Task statement
Each entry below must be written out exactly, with pictures left out.

***

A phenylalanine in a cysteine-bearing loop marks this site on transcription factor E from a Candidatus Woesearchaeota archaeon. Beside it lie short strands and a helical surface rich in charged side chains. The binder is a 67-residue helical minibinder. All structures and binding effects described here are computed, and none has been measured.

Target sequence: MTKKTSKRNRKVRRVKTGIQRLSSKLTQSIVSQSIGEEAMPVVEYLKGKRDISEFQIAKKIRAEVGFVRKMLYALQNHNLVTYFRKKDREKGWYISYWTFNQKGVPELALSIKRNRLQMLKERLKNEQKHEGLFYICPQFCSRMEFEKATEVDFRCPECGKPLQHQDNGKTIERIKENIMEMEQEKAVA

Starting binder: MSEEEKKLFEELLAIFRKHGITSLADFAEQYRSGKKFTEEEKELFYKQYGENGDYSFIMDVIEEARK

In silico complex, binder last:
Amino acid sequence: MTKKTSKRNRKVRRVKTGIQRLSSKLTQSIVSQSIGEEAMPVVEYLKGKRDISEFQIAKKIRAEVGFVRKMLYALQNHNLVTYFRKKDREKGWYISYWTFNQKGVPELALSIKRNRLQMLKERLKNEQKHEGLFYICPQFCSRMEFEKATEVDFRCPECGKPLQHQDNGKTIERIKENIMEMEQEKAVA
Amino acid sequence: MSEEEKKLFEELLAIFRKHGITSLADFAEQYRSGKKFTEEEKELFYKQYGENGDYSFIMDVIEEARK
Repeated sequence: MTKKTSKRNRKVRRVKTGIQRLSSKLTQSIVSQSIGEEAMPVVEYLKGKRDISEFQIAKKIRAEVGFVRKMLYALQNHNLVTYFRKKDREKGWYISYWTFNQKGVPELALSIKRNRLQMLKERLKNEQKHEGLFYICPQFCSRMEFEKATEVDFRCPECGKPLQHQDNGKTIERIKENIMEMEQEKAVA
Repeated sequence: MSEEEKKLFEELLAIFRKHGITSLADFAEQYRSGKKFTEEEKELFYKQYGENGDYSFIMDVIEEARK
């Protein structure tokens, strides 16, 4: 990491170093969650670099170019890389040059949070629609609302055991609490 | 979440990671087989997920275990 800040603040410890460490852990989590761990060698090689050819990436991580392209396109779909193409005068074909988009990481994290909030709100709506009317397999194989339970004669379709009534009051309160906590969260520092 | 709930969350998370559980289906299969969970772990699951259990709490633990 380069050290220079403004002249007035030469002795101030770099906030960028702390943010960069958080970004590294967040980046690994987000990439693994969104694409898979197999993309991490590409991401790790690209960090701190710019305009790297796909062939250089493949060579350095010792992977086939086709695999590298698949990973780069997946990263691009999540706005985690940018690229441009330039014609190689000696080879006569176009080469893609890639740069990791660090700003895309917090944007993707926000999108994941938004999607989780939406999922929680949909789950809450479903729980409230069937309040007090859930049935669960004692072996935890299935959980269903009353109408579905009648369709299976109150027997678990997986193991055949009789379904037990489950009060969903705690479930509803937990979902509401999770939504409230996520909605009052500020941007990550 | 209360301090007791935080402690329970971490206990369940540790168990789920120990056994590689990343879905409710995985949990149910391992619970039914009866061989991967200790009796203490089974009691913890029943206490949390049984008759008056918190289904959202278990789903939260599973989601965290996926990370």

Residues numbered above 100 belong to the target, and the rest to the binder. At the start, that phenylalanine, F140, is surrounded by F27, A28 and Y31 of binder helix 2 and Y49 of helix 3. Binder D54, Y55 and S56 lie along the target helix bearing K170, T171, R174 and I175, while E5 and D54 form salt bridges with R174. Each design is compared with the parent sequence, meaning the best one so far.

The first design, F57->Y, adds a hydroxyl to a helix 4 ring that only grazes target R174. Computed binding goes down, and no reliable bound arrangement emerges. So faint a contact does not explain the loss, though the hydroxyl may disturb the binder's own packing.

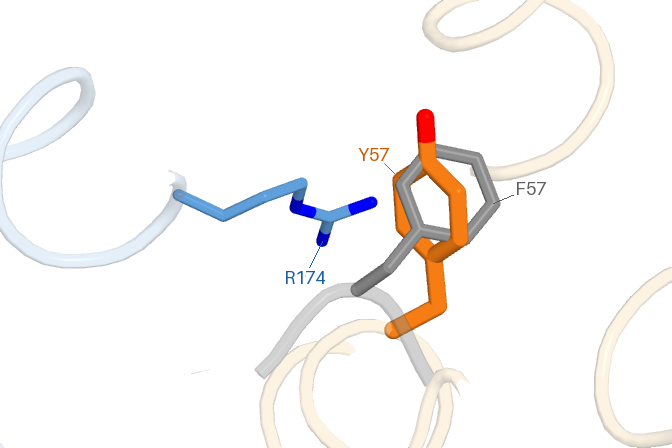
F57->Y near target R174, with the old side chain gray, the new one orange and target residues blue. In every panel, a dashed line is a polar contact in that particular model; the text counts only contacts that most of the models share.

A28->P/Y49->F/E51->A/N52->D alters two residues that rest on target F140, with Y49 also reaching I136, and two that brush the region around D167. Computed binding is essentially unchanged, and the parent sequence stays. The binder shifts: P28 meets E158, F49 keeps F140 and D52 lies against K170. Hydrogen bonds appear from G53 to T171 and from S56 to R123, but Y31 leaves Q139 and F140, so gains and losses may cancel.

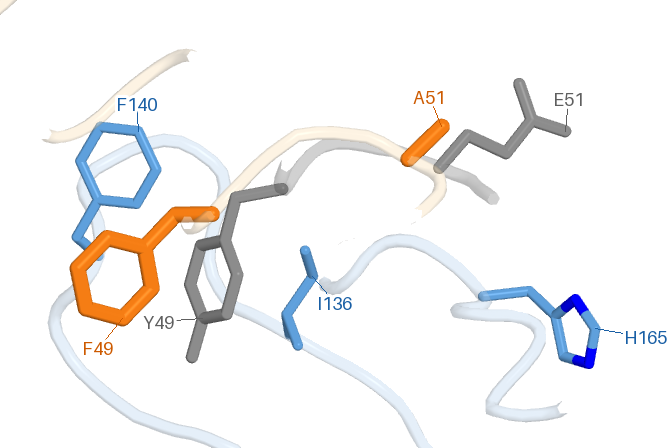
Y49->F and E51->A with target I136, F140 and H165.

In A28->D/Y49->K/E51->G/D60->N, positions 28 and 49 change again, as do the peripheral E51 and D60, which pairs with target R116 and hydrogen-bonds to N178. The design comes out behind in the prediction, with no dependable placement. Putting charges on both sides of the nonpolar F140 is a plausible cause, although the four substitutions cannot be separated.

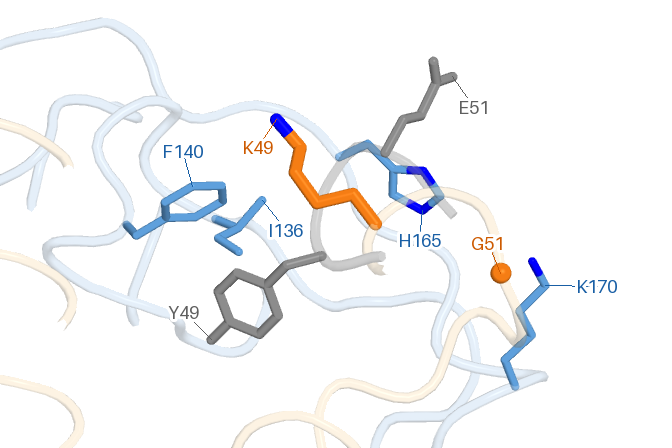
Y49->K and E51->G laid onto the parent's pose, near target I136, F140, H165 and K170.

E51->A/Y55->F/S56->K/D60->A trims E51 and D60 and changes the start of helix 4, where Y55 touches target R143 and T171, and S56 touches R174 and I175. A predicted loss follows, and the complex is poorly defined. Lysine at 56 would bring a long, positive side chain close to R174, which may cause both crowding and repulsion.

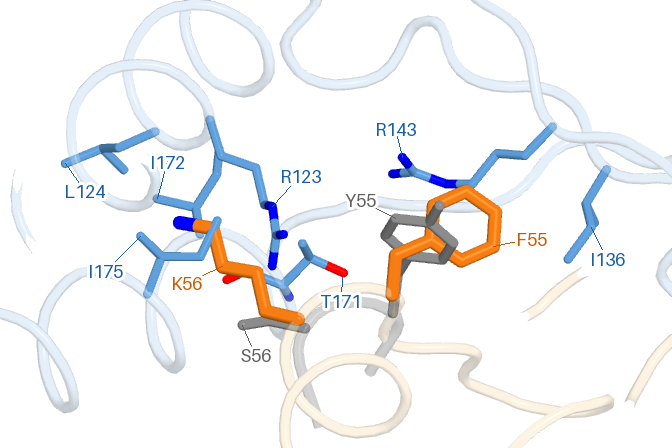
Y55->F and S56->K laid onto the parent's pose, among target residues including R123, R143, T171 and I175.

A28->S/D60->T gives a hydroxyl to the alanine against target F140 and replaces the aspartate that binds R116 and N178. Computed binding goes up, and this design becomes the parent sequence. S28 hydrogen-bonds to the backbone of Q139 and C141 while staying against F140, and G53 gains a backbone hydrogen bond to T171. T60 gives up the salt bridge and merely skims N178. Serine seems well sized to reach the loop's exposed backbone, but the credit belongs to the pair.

***

Response to the task
A phenylalanine in a cysteine-bearing loop marks this site on transcription factor E from a Candidatus Woesearchaeota archaeon. Beside it lie short strands and a helical surface rich in charged side chains. The binder is a 67-residue helical minibinder. All structures and binding effects described here are computed, and none has been measured.

Target sequence: MTKKTSKRNRKVRRVKTGIQRLSSKLTQSIVSQSIGEEAMPVVEYLKGKRDISEFQIAKKIRAEVGFVRKMLYALQNHNLVTYFRKKDREKGWYISYWTFNQKGVPELALSIKRNRLQMLKERLKNEQKHEGLFYICPQFCSRMEFEKATEVDFRCPECGKPLQHQDNGKTIERIKENIMEMEQEKAVA

Starting binder: MSEEEKKLFEELLAIFRKHGITSLADFAEQYRSGKKFTEEEKELFYKQYGENGDYSFIMDVIEEARK

In silico complex, binder last:
Amino acid sequence: MTKKTSKRNRKVRRVKTGIQRLSSKLTQSIVSQSIGEEAMPVVEYLKGKRDISEFQIAKKIRAEVGFVRKMLYALQNHNLVTYFRKKDREKGWYISYWTFNQKGVPELALSIKRNRLQMLKERLKNEQKHEGLFYICPQFCSRMEFEKATEVDFRCPECGKPLQHQDNGKTIERIKENIMEMEQEKAVA
Amino acid sequence: MSEEEKKLFEELLAIFRKHGITSLADFAEQYRSGKKFTEEEKELFYKQYGENGDYSFIMDVIEEARK
Repeated sequence: MTKKTSKRNRKVRRVKTGIQRLSSKLTQSIVSQSIGEEAMPVVEYLKGKRDISEFQIAKKIRAEVGFVRKMLYALQNHNLVTYFRKKDREKGWYISYWTFNQKGVPELALSIKRNRLQMLKERLKNEQKHEGLFYICPQFCSRMEFEKATEVDFRCPECGKPLQHQDNGKTIERIKENIMEMEQEKAVA
Repeated sequence: MSEEEKKLFEELLAIFRKHGITSLADFAEQYRSGKKFTEEEKELFYKQYGENGDYSFIMDVIEEARK
């Protein structure tokens, strides 16, 4: 990491170093969650670099170019890389040059949070629609609302055991609490 | 979440990671087989997920275990 800040603040410890460490852990989590761990060698090689050819990436991580392209396109779909193409005068074909988009990481994290909030709100709506009317397999194989339970004669379709009534009051309160906590969260520092 | 709930969350998370559980289906299969969970772990699951259990709490633990 380069050290220079403004002249007035030469002795101030770099906030960028702390943010960069958080970004590294967040980046690994987000990439693994969104694409898979197999993309991490590409991401790790690209960090701190710019305009790297796909062939250089493949060579350095010792992977086939086709695999590298698949990973780069997946990263691009999540706005985690940018690229441009330039014609190689000696080879006569176009080469893609890639740069990791660090700003895309917090944007993707926000999108994941938004999607989780939406999922929680949909789950809450479903729980409230069937309040007090859930049935669960004692072996935890299935959980269903009353109408579905009648369709299976109150027997678990997986193991055949009789379904037990489950009060969903705690479930509803937990979902509401999770939504409230996520909605009052500020941007990550 | 209360301090007791935080402690329970971490206990369940540790168990789920120990056994590689990343879905409710995985949990149910391992619970039914009866061989991967200790009796203490089974009691913890029943206490949390049984008759008056918190289904959202278990789903939260599973989601965290996926990370």

Residues numbered above 100 belong to the target, and the rest to the binder. At the start, that phenylalanine, F140, is surrounded by F27, A28 and Y31 of binder helix 2 and Y49 of helix 3. Binder D54, Y55 and S56 lie along the target helix bearing K170, T171, R174 and I175, while E5 and D54 form salt bridges with R174. Each design is compared with the parent sequence, meaning the best one so far.

The first design, F57->Y, adds a hydroxyl to a helix 4 ring that only grazes target R174. Computed binding goes down, and no reliable bound arrangement emerges. So faint a contact does not explain the loss, though the hydroxyl may disturb the binder's own packing.

F57->Y near target R174, with the old side chain gray, the new one orange and target residues blue. In every panel, a dashed line is a polar contact in that particular model; the text counts only contacts that most of the models share.

A28->P/Y49->F/E51->A/N52->D alters two residues that rest on target F140, with Y49 also reaching I136, and two that brush the region around D167. Computed binding is essentially unchanged, and the parent sequence stays. The binder shifts: P28 meets E158, F49 keeps F140 and D52 lies against K170. Hydrogen bonds appear from G53 to T171 and from S56 to R123, but Y31 leaves Q139 and F140, so gains and losses may cancel.

Y49->F and E51->A with target I136, F140 and H165.

In A28->D/Y49->K/E51->G/D60->N, positions 28 and 49 change again, as do the peripheral E51 and D60, which pairs with target R116 and hydrogen-bonds to N178. The design comes out behind in the prediction, with no dependable placement. Putting charges on both sides of the nonpolar F140 is a plausible cause, although the four substitutions cannot be separated.

Y49->K and E51->G laid onto the parent's pose, near target I136, F140, H165 and K170.

E51->A/Y55->F/S56->K/D60->A trims E51 and D60 and changes the start of helix 4, where Y55 touches target R143 and T171, and S56 touches R174 and I175. A predicted loss follows, and the complex is poorly defined. Lysine at 56 would bring a long, positive side chain close to R174, which may cause both crowding and repulsion.

Y55->F and S56->K laid onto the parent's pose, among target residues including R123, R143, T171 and I175.

A28->S/D60->T gives a hydroxyl to the alanine against target F140 and replaces the aspartate that binds R116 and N178. Computed binding goes up, and this design becomes the parent sequence. S28 hydrogen-bonds to the backbone of Q139 and C141 while staying against F140, and G53 gains a backbone hydrogen bond to T171. T60 gives up the salt bridge and merely skims N178. Serine seems well sized to reach the loop's exposed backbone, but the credit belongs to the pair.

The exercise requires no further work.